Of course, an argumentive neighbor might say that the "$1,825 in auto-related costs" I save each year should be all the incentive I need to ride a bike to work. That and the likelihood that I'm saving myself thousands of dollars in future (or current) medical treatment by riding. (In fact, my neighbor might have a point in saying that I should have to pay the government because I ride to work. After all, chances are that I'll live several years longer than I would have if I'd kept driving to work while ramming doughnuts into my mouth, and therefore wil be a substantially bigger liability to Social Security, Medicare and society as a whole. I couldn't argue, but I could piss on my neighbor's grave someday.)

But instead of giving that money to me and other people who keep bike racks on their cars all the time so they can drive 20 miles on the weekend to an appropriate "multi-use trail" and ride to Akron, our friends in Congress think it better to let cigarette-smoking bean counters in the corporate accounting office decide who gets the dough, and how. Who will get it? Mostly millionaires.

Thank God we've incentivized bike commuting, eh?

The dildos who run "bike advocacy" lobbies in Washington and spend do-gooders' tax-deductible donations on silly "Bike-Friendly Cities" campaigns and political-campaign contributions (to Blumenauer, among others) call this progress. Rome wasn't built in a day, now was it? And unlike the Gingrich assholes who rammed detestible riders onto every appropriations bill that subsidized corporate fat cats and denuded social-service programs like napalm attacks on the underclass, the backers of this bill got it passed on its own merits as a stand-alone measure. Oh. Wait. Scratch that. Since it failed for seven straight years (including in a Dem-controlled
Congress), they jammed it into the bailout bill, along with billions of dollars in other pork. I almost forgot.

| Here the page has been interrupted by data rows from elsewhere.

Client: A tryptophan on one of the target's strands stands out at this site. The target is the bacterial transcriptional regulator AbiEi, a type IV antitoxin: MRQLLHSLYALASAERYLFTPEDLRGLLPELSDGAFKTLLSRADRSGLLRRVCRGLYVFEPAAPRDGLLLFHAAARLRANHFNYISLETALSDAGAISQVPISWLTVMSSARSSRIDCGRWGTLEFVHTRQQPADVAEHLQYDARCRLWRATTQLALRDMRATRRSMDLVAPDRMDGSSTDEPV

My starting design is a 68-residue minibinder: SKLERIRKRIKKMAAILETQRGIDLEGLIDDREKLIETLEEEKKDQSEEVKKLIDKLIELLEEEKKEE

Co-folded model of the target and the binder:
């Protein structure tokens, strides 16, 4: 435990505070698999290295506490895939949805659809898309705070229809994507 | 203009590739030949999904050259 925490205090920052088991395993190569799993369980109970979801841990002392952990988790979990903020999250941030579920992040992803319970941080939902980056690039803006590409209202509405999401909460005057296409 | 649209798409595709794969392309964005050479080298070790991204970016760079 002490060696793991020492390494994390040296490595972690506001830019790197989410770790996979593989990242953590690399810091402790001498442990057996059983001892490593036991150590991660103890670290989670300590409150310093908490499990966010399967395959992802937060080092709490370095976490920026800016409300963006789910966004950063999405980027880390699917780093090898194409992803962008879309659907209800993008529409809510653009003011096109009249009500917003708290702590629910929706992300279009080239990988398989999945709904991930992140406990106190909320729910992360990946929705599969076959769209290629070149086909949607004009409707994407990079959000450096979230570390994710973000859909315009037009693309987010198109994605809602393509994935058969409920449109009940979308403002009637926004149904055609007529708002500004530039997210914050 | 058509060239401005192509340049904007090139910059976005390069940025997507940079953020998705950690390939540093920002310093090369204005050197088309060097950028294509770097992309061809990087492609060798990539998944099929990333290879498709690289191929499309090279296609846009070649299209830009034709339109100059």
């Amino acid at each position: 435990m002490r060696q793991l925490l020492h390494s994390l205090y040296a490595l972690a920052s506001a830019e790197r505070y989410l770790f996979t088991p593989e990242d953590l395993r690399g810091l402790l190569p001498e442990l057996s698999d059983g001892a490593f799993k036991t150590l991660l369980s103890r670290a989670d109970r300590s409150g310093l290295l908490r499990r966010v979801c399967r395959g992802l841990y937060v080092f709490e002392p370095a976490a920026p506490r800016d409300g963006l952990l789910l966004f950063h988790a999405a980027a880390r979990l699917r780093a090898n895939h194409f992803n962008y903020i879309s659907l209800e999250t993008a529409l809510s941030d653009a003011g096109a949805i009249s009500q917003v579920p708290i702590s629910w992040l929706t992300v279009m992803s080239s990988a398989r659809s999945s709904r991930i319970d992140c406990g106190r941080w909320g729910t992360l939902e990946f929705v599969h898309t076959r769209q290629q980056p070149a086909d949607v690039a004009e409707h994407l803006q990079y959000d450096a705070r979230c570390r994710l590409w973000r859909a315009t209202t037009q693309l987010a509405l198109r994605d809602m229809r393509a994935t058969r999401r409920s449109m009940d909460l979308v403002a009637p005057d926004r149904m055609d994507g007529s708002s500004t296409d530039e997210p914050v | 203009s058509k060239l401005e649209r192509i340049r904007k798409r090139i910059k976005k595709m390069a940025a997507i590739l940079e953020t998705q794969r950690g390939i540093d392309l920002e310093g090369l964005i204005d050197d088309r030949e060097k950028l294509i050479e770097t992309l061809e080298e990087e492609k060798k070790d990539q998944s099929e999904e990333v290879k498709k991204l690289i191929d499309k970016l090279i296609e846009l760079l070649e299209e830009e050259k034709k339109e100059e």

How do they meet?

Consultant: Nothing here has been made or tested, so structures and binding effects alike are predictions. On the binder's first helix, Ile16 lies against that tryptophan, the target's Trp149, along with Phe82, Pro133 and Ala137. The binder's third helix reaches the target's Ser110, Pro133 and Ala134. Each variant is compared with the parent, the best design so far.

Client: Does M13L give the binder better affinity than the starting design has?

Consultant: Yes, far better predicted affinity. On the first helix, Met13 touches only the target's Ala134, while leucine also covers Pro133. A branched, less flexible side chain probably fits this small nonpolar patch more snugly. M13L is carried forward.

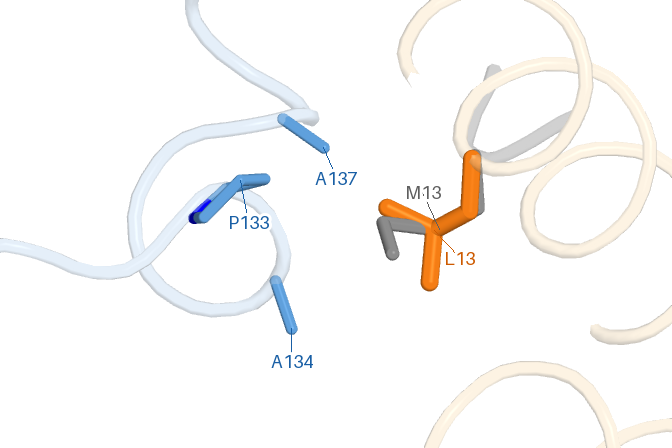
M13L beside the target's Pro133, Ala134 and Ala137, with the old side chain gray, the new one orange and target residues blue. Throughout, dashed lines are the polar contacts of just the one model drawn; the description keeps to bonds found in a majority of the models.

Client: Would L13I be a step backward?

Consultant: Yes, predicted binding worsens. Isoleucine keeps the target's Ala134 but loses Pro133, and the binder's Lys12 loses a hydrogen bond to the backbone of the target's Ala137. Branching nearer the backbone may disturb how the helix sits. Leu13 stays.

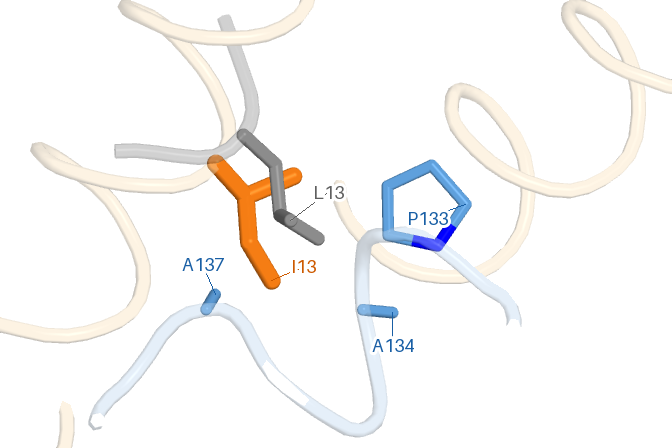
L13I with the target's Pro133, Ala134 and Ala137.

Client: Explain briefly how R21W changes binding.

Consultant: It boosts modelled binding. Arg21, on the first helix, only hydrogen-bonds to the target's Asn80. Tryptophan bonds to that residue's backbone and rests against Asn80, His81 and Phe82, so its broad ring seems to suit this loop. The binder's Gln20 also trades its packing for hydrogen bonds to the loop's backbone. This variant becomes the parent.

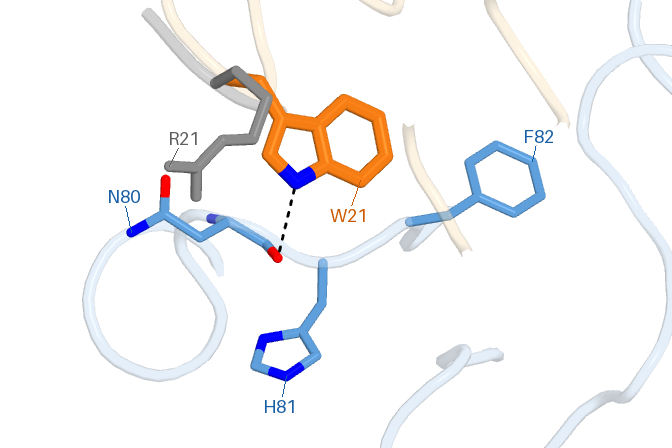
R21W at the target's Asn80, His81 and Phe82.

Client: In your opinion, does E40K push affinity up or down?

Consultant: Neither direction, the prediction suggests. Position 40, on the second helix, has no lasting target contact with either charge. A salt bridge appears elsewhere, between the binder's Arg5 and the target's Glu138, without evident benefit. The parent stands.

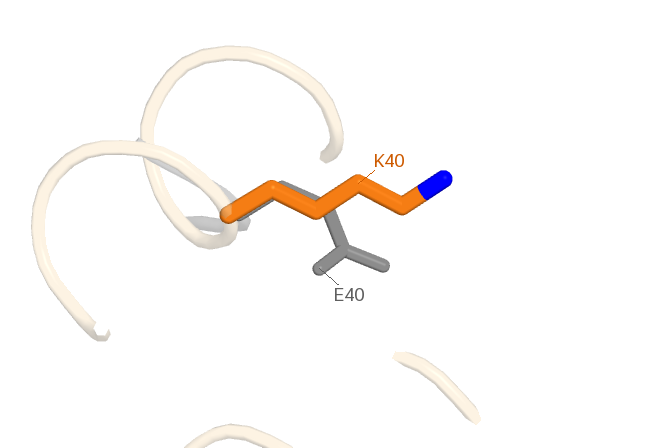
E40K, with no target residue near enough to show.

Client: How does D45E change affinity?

Must be that helmet-induced brain damage.

- JN

3 comments:

Anonymous said...

Nice attitude.

Gary Burkholder said...

I think you may have misinterpreted the legislation. See this link. "The $20 a month tax relief per bicycle commuting employee is to cover the cost of any employer reimbursement for reasonable expenses incurred by the employee..."

"Bottom line: Employers could count as a deductible business expense a tax-free $20 monthly reimbursement to workers who bike to work."

I hope providing bicycle parking would not be considered 'reimbursement' of expenses incurred by the employee. I'll have to find the original legislation that was ammended to include commuting by bicycle to see how it defined reimbursement.

Anonymous said...

I read it, and he's right. It includes bike "storage" as an employer incentive/reimbursment.